When it comes to remote research there are a lot of different methods and techniques covering the entire design process from start to finish. It’s super flexible and scalable and the level of depth you can achieve in a short space of time and effort can be significant. The depth compromise here is not being in the same room as your participants. For example if you’re running a remote card sort with OptimalSort, you won’t get to hear a conversation about why certain cards were placed where they were, however you will gather a decent amount of solid quantitative data quickly and most of the analysis work is done for you saving even more time. You can also fill in any qualitative research gaps by including pre and post study questions and you could also use your findings to help prove the need for resources to conduct face to face research to complement your remote study.

Live A/B testing

Also called split testing, live A/B testing on a website or app is a quick way to test out a new feature or an idea for a new feature. Much like with remote research, you won’t get to ask why your research participants did what they did, but you will obtain quantitative evidence of what they did in real time while attempting to complete a real task. It’s a quick and dirt cheap way to find out what does and doesn’t work. You could always ask your website visitors to complete a quick exit survey when they leave your website or app or you could consider positioning a quick poll that appears in the moment that they’re completing the task e.g., during checkout. You can test anything from a whole page to the language used in a Call to Action (CTA), and while the results are largely quantitative, you’ll always learn something new that you can use to inform your next iterative design decision.

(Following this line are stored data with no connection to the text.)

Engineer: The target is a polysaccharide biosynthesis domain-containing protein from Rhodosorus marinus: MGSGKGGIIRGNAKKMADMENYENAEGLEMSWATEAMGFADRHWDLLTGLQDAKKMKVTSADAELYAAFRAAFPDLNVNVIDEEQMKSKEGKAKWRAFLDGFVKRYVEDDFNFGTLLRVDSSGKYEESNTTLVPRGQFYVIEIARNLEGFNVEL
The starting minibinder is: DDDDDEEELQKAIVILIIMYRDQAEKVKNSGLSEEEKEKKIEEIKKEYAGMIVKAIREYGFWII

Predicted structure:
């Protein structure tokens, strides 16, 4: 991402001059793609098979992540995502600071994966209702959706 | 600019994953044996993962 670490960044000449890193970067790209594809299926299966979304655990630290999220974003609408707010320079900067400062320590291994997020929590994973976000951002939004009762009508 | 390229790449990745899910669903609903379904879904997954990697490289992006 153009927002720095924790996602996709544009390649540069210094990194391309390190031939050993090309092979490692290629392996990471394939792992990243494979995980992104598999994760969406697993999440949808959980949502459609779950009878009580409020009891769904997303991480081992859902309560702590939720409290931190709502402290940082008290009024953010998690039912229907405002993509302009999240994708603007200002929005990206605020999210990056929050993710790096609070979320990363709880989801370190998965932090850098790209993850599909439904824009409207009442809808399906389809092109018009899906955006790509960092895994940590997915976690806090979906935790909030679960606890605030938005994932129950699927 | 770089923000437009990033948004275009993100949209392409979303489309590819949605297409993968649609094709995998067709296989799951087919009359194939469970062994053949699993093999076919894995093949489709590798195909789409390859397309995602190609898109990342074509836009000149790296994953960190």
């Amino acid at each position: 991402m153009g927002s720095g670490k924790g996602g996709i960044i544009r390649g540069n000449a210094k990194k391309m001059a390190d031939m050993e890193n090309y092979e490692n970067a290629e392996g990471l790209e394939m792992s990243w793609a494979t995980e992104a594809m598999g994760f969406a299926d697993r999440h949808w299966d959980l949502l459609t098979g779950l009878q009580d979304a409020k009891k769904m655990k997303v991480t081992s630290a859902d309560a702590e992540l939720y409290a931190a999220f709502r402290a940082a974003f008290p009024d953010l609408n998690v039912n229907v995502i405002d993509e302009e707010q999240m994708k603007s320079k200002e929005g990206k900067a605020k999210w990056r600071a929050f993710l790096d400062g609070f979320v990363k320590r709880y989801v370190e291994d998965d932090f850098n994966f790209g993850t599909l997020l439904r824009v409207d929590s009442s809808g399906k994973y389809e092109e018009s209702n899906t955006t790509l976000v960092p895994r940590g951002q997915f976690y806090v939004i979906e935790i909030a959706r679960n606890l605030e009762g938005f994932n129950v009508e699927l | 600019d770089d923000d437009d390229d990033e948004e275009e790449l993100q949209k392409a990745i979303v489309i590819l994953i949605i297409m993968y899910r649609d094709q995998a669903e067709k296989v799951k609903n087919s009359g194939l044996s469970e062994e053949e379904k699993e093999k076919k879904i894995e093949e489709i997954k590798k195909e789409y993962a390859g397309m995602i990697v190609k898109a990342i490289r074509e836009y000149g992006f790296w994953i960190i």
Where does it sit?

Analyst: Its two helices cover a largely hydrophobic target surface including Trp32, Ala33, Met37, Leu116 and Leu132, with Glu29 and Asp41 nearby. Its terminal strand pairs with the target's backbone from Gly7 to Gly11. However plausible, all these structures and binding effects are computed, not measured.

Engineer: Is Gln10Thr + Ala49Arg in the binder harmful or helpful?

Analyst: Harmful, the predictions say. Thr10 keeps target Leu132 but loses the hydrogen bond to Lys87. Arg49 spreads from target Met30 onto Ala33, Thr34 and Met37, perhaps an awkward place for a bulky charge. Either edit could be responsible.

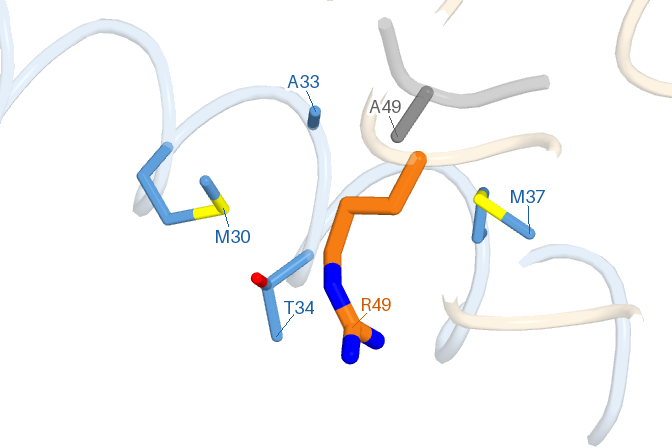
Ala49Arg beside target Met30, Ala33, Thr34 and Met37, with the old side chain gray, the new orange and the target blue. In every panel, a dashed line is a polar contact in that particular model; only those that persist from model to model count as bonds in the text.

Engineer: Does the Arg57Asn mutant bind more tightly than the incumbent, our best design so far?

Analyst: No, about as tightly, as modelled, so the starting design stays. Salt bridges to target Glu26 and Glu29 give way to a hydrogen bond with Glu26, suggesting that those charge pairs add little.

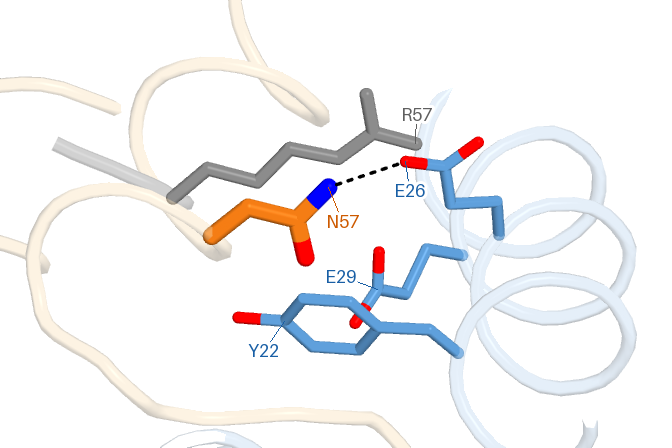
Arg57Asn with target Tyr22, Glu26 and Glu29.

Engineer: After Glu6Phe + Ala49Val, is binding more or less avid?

How to constructively push back

When approaching push back conversations it can be helpful to try to understand where these requests or constraints are coming from and why. Why are you being told to just run a focus group? Why isn’t there any funding for participant recruitment or a reasonable amount of time for you to complete the research? Why has it been suggested that you skip talking to actual users or customers? And so on. Talk to your stakeholders. Consider framing it as you trying to understand their needs and goals better so that you can help them achieve them – after all, that is exactly what you’re trying to do.

Talk to your team and colleagues as well. If you can find out what is driving the need for the research depth compromise, you might just be able to meet any constraints halfway. For example, maybe you could pitch the option of running a mixed methods research approach to bridge any resourcing gaps. You might run a survey and 5 x 20 minute user interviews over the phone or a video call if you’re short on time for example. It’s also possible that there might be a knowledge gap or a misunderstanding around how long research takes and how much it costs. A little education can go a very long way in convincing others of the importance of UX research. Take your stakeholders along for the journey and do research together where possible. Build those relationships and increased UX maturity may follow.

Pushing back might feel intimidating or impossible, but it’s something that every UX researcher has had to do in their career. User and research advocacy is a big part of the job. Have confidence in your abilities and view these conversations as an opportunity to grow. It can take some practice to get it right, but we have a responsibility to our users, customers, team, stakeholders and clients to do everything we can to ensure that design decisions are supported by solid evidence. They’re counting on us to gather and provide the insights that deliver amazing experiences and it’s not unreasonable to have a conversation about how we can all work better together to achieve awesome things. It’s not about ensuring your research follows a pitch perfect plan. Compromise and pragmatism are completely normal parts of the process and these conversations are all about finding the right way to do that for your project.